- Tsel
- Coordinates: 53°23′41″N 28°27′25″E﻿ / ﻿53.39472°N 28.45694°E
- Country: Belarus
- Region: Mogilev Region
- District: Asipovichy District
- Time zone: UTC+3 (MSK)

= Tsel, Asipovichy district =

Village in Mogilev Region, Belarus

Tsel (Цэль; Цель) is a village in Asipovichy District, Mogilev Region, Belarus. It is administratively part of Pratasevichy selsoviet. It is situated on the Svislach River, roughly 20 km northwest of Asipovichy and 90 km southeast of Minsk.

The village includes a primary and secondary school and is the location of dachas of Minsk and Asipovichy residents.

== History ==
Tsel, whose name literally means "target", was founded as a military base of the Red Army in 1936. A missile battalion from Klintsy was based in Tsel during the Soviet period.

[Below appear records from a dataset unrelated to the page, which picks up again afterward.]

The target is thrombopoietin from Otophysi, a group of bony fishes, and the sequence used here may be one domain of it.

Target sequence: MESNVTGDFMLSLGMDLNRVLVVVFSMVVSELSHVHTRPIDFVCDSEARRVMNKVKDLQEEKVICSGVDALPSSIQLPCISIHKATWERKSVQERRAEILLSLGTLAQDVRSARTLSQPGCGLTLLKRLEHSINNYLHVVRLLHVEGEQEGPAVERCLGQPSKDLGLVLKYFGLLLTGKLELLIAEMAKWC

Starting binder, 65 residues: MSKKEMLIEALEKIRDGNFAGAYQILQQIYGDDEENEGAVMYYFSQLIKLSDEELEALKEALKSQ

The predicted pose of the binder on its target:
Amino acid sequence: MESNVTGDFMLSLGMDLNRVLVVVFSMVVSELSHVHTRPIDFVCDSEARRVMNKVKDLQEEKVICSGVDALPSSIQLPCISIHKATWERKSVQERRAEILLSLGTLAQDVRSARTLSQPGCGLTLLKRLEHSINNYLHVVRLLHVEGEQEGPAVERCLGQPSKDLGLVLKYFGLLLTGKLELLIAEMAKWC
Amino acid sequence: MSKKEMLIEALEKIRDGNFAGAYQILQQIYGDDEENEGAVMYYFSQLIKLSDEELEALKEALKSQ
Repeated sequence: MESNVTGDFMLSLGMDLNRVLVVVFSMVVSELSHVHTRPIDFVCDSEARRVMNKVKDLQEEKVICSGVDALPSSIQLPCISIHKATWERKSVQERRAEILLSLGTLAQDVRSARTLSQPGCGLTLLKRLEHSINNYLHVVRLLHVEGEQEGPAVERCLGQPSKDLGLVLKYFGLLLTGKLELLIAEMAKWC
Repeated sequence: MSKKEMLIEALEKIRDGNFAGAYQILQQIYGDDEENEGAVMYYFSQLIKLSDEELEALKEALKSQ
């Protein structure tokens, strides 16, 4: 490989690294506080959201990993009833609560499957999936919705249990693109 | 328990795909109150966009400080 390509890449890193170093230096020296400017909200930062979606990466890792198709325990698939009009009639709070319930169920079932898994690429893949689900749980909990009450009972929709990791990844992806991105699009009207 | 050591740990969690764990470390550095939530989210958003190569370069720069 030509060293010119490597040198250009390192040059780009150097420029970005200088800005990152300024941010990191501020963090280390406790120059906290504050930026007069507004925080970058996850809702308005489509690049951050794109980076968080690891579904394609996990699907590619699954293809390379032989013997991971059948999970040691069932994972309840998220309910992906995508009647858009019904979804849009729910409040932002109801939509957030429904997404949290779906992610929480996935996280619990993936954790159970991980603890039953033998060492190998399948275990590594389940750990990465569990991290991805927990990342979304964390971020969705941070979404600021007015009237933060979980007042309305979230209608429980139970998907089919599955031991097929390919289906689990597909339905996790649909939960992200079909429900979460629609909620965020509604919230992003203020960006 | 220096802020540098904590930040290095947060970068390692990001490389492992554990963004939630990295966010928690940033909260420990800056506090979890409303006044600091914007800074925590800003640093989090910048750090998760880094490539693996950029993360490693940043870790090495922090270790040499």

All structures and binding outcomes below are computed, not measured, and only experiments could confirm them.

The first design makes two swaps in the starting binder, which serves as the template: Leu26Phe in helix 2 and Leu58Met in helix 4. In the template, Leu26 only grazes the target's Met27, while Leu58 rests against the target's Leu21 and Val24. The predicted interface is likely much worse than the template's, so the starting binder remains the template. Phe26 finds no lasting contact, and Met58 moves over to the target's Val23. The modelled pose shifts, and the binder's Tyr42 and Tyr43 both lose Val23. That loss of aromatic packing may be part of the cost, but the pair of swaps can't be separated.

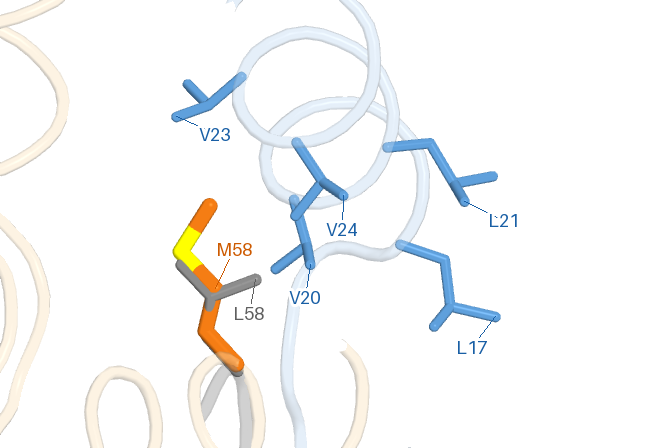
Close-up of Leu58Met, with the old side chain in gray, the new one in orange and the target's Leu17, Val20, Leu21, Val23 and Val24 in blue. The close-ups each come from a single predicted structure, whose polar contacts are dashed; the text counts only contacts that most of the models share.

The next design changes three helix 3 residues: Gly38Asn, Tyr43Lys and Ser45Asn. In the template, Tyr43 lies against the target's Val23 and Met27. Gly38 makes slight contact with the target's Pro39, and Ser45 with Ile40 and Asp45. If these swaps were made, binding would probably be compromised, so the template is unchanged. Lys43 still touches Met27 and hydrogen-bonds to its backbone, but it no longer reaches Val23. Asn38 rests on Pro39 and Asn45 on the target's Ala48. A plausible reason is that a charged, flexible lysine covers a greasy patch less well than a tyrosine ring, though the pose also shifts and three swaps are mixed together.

When the 22nd Missile Brigade relocated from Hungary to Belarus, it took over the base at Tsel. A village was built to house the families of the servicemen; servicemen and their families together numbered 1,500. The 465th Missile Brigade took over the base when the 22nd Brigade was disbanded in 2005. The base was abandoned in 2018 after the 465th relocated to the Yuzhny military base on the outskirts of Asipovichy. In early June 2023 refurbishment efforts began at the base, identified by analysts as efforts to house Russian troops.